Per concludere, la dignità cardinalizia è conditio sine qua non per l’acquisizione di taluni uffici e l’esercizio degli obblighi e doveri previsti dal Codice di Diritto Canonico, ma non vale il contrario. Ovvero, la rinuncia all’esercizio di obblighi e doveri, o ai diritti connessi al Cardinalato, non implicano il decadimento della dignità che può essere, comunque, deposta dal Romano Pontefice o rinunciata dall’interessato. La dignitas cardinalizia conserva una propria autonomia rispetto agli uffici da essa dipendenti. Proprio in ragione di ciò sono validi tutti gli atti collegiali posti in essere in assenza del rinunciatario, ivi compreso il Conclave. Se così non fosse, ovvero se la dignitas fosse strettamente connessa all’ufficio o all’obbligo/dovere di elezione del Romano Pontefice dovrebbero considerarsi decaduti dalla dignità tutti i Cardinali ultraottantenni, che pure conservano la dignitas pur non esercitando l’obbligo connesso.

Prof. Cristian Lanni

[6] Facciamo qui riferimento al rito vigente dal 1991 al 2010.

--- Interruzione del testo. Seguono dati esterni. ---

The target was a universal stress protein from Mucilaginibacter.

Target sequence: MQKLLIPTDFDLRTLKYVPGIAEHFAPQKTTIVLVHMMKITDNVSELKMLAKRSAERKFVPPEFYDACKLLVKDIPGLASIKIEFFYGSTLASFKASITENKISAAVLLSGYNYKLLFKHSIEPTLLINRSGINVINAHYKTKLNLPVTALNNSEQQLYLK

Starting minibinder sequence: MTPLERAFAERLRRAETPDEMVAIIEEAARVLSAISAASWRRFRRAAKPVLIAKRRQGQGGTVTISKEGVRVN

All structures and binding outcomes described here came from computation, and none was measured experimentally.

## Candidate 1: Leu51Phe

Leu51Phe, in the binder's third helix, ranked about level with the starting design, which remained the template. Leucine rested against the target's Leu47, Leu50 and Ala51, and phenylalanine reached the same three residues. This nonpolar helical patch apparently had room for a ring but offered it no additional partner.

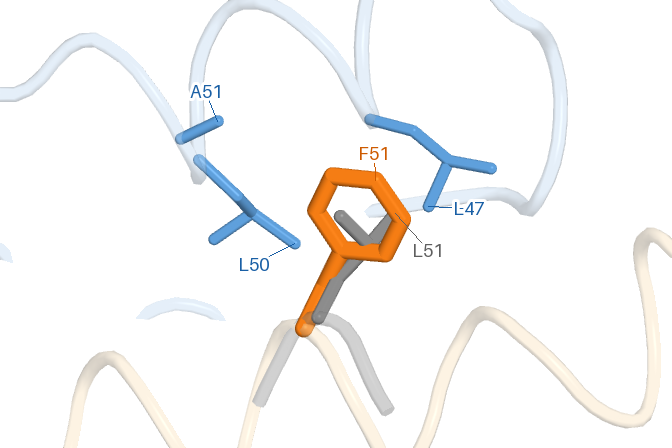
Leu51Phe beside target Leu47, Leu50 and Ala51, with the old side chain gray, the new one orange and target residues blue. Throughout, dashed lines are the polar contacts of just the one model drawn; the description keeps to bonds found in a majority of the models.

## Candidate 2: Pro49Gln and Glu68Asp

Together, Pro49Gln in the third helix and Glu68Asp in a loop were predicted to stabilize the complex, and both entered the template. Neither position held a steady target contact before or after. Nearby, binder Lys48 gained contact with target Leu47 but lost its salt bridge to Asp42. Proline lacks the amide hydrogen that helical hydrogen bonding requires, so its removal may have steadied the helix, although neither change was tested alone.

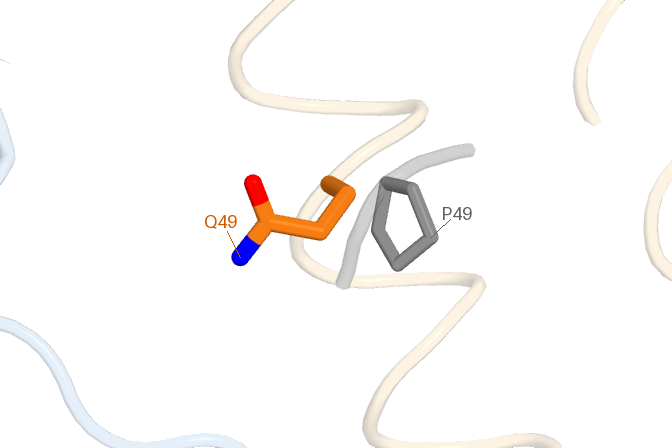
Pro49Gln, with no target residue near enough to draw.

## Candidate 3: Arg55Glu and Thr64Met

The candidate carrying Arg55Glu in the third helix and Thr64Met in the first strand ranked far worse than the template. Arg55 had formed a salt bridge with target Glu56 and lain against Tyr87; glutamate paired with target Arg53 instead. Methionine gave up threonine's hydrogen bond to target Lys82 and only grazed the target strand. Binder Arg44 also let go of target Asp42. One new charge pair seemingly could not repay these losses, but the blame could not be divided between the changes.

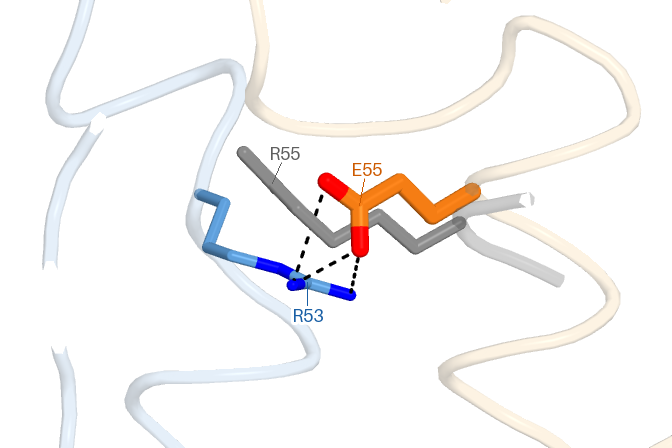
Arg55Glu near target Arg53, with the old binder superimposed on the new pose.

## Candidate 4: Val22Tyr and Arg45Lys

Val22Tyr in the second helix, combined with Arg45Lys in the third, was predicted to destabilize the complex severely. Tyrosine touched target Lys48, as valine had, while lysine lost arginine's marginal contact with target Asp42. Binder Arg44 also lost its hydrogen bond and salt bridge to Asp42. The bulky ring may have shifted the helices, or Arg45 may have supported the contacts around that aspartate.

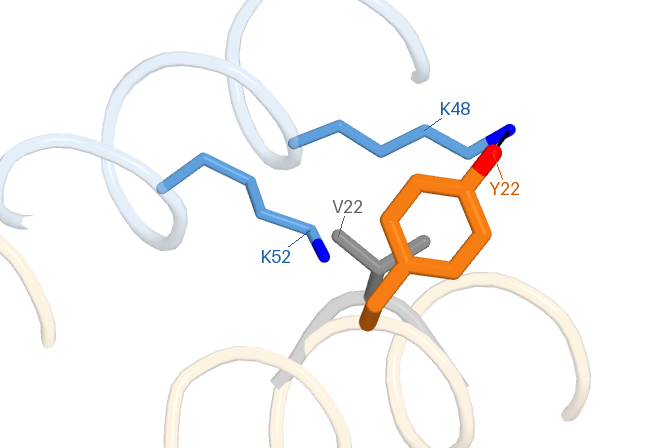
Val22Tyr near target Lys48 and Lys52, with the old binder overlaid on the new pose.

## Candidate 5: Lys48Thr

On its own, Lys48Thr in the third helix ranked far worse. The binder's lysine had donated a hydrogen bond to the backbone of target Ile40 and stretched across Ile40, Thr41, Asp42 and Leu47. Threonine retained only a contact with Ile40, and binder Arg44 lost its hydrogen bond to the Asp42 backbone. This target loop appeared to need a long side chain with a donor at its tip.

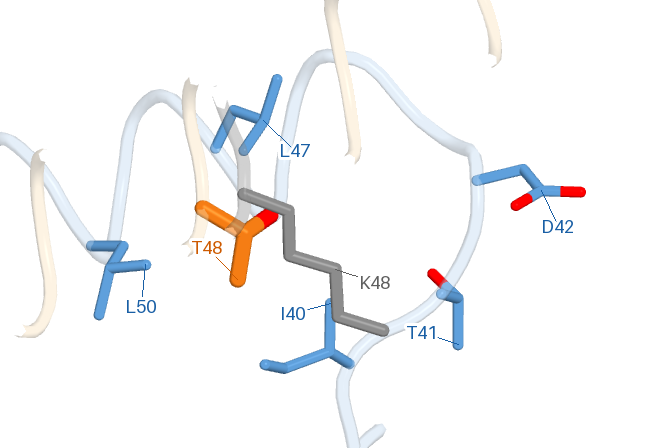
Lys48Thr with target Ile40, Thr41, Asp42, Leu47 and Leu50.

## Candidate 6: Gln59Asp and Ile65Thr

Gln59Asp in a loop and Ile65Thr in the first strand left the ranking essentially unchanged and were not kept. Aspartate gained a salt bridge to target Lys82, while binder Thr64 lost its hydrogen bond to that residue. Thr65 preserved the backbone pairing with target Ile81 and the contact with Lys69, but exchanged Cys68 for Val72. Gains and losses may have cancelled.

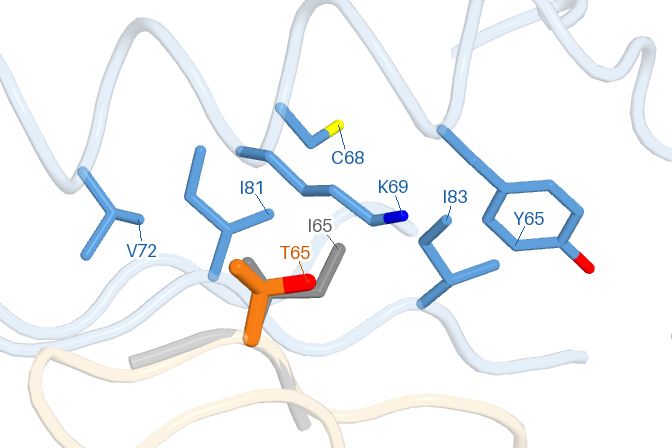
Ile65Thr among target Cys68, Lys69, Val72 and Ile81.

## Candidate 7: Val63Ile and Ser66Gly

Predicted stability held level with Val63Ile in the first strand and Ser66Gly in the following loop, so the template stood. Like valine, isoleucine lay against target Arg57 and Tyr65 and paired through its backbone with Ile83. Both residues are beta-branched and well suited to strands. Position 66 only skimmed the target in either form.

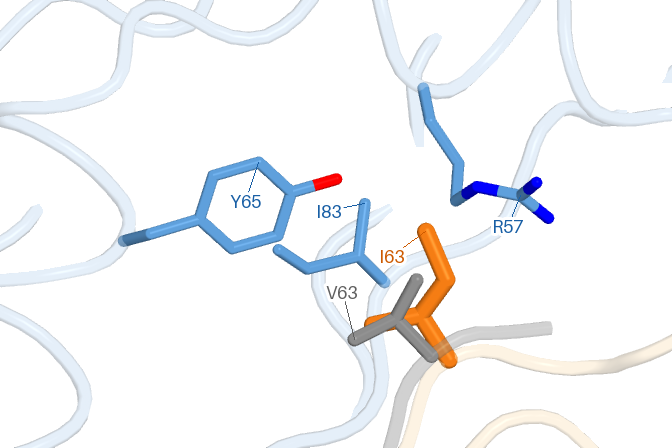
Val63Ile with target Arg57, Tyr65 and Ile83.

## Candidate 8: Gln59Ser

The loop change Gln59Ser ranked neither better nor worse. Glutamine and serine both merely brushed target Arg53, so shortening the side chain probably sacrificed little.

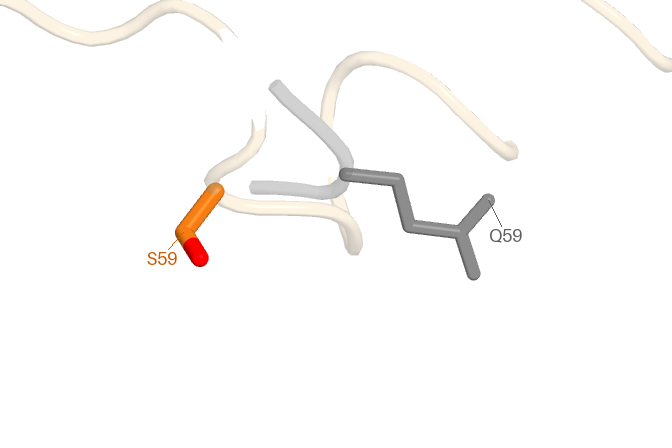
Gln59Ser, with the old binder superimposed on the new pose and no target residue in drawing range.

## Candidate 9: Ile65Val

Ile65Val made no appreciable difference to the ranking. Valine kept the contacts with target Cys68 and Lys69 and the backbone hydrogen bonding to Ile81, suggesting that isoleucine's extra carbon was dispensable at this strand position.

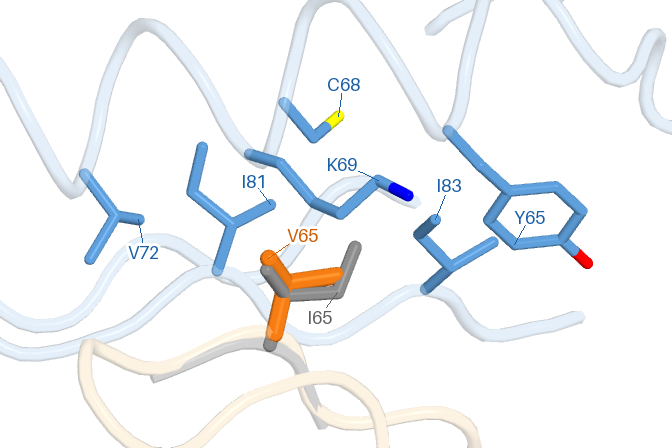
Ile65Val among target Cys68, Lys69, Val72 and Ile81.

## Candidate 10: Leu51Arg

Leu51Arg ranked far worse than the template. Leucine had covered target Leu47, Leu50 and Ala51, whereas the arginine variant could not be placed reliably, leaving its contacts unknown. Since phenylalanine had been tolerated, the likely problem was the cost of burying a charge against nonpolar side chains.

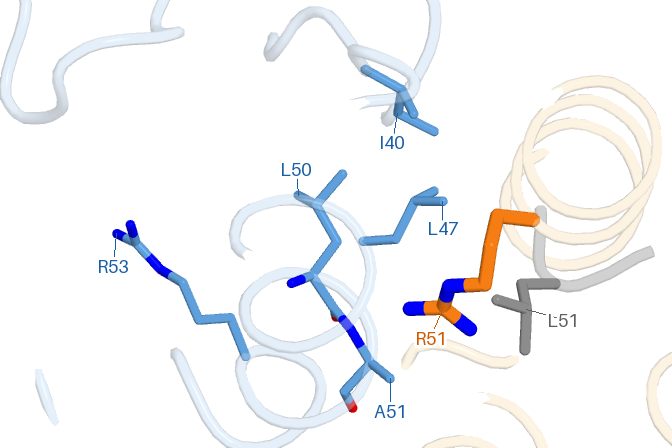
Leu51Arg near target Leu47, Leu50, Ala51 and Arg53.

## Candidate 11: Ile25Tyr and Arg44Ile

[7] Estratto della formula (tradotta dal latino) per l’imposizione della berretta rossa.

[8] cfr. Can. 237 §1.

[9] Con il Motu Proprio Sacrum Cardinalium Consilio.

[10] Ad oggi sono: il Patriarca di Antiochia dei Maroniti e il Patriarca di Baghdad dei Caldei.

[11] Pubblicato in Notitiae, 5(1969), 289-291.

[12] Mc. 10, 32-45.

[13] cfr. Cann. 349-359 C.J.C.

[14] A sostegno della nostra tesi, si veda P. Moneta, Alcune considerazioni sulla dignità cardinalizia, in Aa.Vv., in Raccolta di Studi in omaggio di Mons. J.I. Arrieta  in occasione del suo 70° compleanno, Roma 2021.

[15] cfr. Art. 36 Universi Dominici Gregis.